Task statement: Of all the lines below, output only those starting at the one with "Where do they meet?" and ending at the one with "User: What does R29->Y do in the binder?", both ends included, exactly as written.

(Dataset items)
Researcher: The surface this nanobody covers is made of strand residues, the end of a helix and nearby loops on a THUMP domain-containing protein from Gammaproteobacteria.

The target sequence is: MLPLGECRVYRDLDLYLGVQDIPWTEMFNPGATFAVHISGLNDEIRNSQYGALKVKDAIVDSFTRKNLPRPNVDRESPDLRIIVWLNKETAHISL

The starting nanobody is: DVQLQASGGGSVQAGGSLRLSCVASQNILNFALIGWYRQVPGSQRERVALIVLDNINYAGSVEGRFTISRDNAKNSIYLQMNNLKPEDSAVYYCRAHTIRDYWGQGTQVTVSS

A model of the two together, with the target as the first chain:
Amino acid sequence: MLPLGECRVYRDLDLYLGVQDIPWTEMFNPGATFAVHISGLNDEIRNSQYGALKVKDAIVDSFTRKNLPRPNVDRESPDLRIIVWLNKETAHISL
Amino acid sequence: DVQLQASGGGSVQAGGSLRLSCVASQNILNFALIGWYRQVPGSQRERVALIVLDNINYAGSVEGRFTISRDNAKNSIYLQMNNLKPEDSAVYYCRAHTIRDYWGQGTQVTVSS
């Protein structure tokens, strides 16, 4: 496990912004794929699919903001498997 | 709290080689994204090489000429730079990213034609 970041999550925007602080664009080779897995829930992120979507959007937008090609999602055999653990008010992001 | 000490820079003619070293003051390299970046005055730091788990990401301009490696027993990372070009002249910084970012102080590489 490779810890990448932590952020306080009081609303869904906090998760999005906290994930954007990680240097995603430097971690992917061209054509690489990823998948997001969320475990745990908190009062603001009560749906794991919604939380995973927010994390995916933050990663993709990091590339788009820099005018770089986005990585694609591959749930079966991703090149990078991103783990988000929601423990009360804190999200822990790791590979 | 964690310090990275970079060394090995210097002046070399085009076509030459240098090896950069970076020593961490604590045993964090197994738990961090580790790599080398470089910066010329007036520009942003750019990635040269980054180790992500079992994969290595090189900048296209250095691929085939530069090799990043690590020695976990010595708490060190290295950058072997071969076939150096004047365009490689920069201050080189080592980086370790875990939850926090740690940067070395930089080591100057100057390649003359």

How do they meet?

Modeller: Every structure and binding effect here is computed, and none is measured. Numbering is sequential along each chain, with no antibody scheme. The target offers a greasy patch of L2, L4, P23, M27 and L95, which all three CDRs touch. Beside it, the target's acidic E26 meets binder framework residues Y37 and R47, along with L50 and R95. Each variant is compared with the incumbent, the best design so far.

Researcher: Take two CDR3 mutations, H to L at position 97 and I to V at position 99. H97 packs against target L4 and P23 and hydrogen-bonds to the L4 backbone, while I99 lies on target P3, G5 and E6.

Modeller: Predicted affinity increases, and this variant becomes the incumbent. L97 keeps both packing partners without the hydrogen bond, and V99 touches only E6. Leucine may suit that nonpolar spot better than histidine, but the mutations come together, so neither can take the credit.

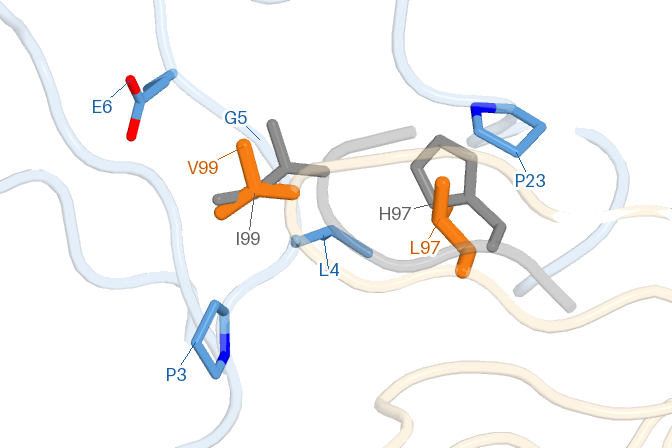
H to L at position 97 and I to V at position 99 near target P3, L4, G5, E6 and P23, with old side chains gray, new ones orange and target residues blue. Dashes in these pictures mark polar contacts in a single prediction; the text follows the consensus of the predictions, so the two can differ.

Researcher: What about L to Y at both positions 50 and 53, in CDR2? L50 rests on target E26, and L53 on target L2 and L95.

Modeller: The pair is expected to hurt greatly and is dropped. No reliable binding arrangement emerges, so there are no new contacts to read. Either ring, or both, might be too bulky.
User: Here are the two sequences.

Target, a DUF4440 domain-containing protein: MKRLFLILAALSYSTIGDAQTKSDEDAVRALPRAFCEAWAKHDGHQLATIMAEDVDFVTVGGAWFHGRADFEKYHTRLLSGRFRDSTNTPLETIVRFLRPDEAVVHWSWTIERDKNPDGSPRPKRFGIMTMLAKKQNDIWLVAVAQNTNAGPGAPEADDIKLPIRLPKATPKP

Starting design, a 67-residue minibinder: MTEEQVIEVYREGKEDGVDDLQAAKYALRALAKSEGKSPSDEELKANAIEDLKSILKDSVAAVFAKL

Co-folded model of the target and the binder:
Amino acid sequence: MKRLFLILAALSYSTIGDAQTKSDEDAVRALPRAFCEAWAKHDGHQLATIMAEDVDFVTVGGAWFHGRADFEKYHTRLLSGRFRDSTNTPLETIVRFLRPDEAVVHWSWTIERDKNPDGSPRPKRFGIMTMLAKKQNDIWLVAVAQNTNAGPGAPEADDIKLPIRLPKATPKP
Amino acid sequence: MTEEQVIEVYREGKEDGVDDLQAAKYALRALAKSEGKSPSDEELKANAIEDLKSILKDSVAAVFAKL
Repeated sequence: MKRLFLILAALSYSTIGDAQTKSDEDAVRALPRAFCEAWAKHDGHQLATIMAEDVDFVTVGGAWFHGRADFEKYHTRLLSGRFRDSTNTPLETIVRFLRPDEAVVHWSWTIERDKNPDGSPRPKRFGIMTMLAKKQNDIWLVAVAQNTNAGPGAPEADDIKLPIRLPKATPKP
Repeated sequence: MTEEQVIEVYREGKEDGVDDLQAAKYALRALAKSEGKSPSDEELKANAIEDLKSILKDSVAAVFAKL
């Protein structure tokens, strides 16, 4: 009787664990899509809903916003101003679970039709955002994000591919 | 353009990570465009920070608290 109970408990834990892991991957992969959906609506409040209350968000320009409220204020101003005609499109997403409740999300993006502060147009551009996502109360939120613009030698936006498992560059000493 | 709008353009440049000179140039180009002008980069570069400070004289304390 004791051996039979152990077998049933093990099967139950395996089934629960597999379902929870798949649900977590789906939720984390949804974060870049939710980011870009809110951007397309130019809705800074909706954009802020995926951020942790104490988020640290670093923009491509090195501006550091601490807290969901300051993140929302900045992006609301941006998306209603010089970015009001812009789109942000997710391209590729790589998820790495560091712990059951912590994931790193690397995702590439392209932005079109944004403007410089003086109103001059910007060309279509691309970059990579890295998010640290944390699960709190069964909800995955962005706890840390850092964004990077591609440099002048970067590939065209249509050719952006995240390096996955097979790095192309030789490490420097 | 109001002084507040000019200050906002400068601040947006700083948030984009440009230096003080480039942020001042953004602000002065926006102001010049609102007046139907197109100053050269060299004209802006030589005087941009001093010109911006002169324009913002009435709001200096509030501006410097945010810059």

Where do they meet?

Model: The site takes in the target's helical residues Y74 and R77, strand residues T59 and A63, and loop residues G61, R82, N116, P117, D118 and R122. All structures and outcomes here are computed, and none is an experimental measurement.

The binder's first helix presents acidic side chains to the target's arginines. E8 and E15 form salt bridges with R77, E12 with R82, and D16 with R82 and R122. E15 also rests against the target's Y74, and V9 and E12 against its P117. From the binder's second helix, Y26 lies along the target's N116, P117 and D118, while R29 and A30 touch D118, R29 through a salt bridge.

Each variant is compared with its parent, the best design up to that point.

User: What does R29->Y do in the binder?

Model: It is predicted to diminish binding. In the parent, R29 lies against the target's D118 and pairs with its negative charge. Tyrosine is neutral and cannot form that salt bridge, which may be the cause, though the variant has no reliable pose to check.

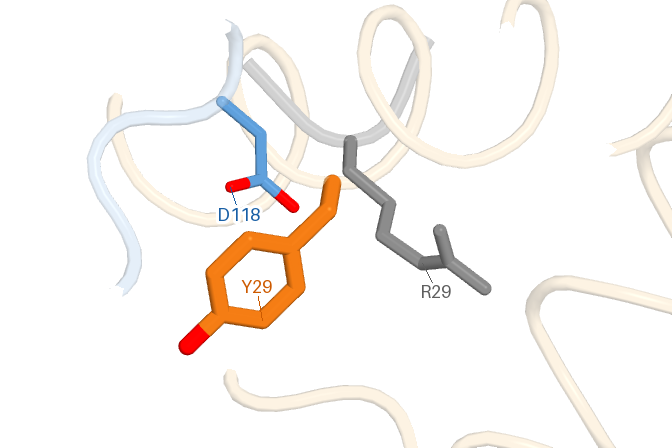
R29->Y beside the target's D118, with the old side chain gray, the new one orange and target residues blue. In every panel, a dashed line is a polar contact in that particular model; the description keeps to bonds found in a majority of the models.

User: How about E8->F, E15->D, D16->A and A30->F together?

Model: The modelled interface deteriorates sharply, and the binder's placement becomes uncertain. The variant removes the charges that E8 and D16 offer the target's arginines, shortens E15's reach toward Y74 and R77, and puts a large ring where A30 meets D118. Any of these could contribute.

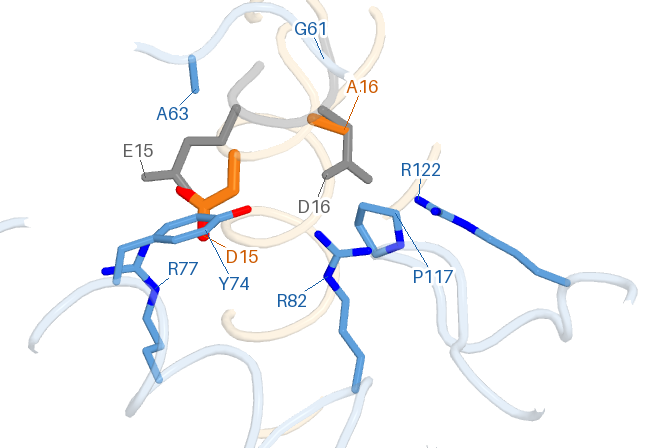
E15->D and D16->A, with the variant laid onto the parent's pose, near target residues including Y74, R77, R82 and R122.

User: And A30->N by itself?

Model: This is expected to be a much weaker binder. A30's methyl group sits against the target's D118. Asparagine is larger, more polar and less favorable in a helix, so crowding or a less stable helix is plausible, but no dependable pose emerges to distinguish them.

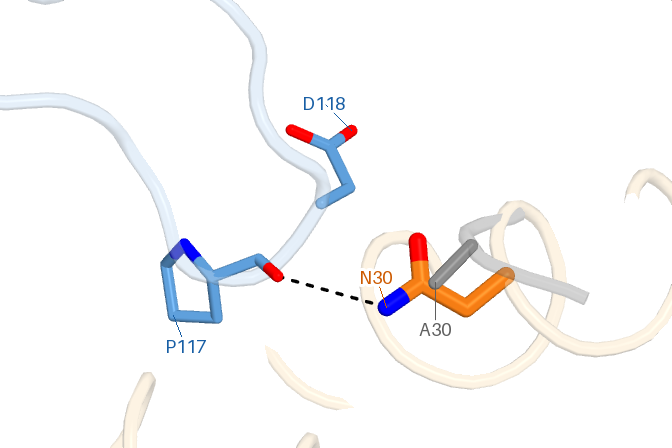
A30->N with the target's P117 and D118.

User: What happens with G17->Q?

Task solution:
Where do they meet?

Model: The site takes in the target's helical residues Y74 and R77, strand residues T59 and A63, and loop residues G61, R82, N116, P117, D118 and R122. All structures and outcomes here are computed, and none is an experimental measurement.

The binder's first helix presents acidic side chains to the target's arginines. E8 and E15 form salt bridges with R77, E12 with R82, and D16 with R82 and R122. E15 also rests against the target's Y74, and V9 and E12 against its P117. From the binder's second helix, Y26 lies along the target's N116, P117 and D118, while R29 and A30 touch D118, R29 through a salt bridge.

Each variant is compared with its parent, the best design up to that point.

User: What does R29->Y do in the binder?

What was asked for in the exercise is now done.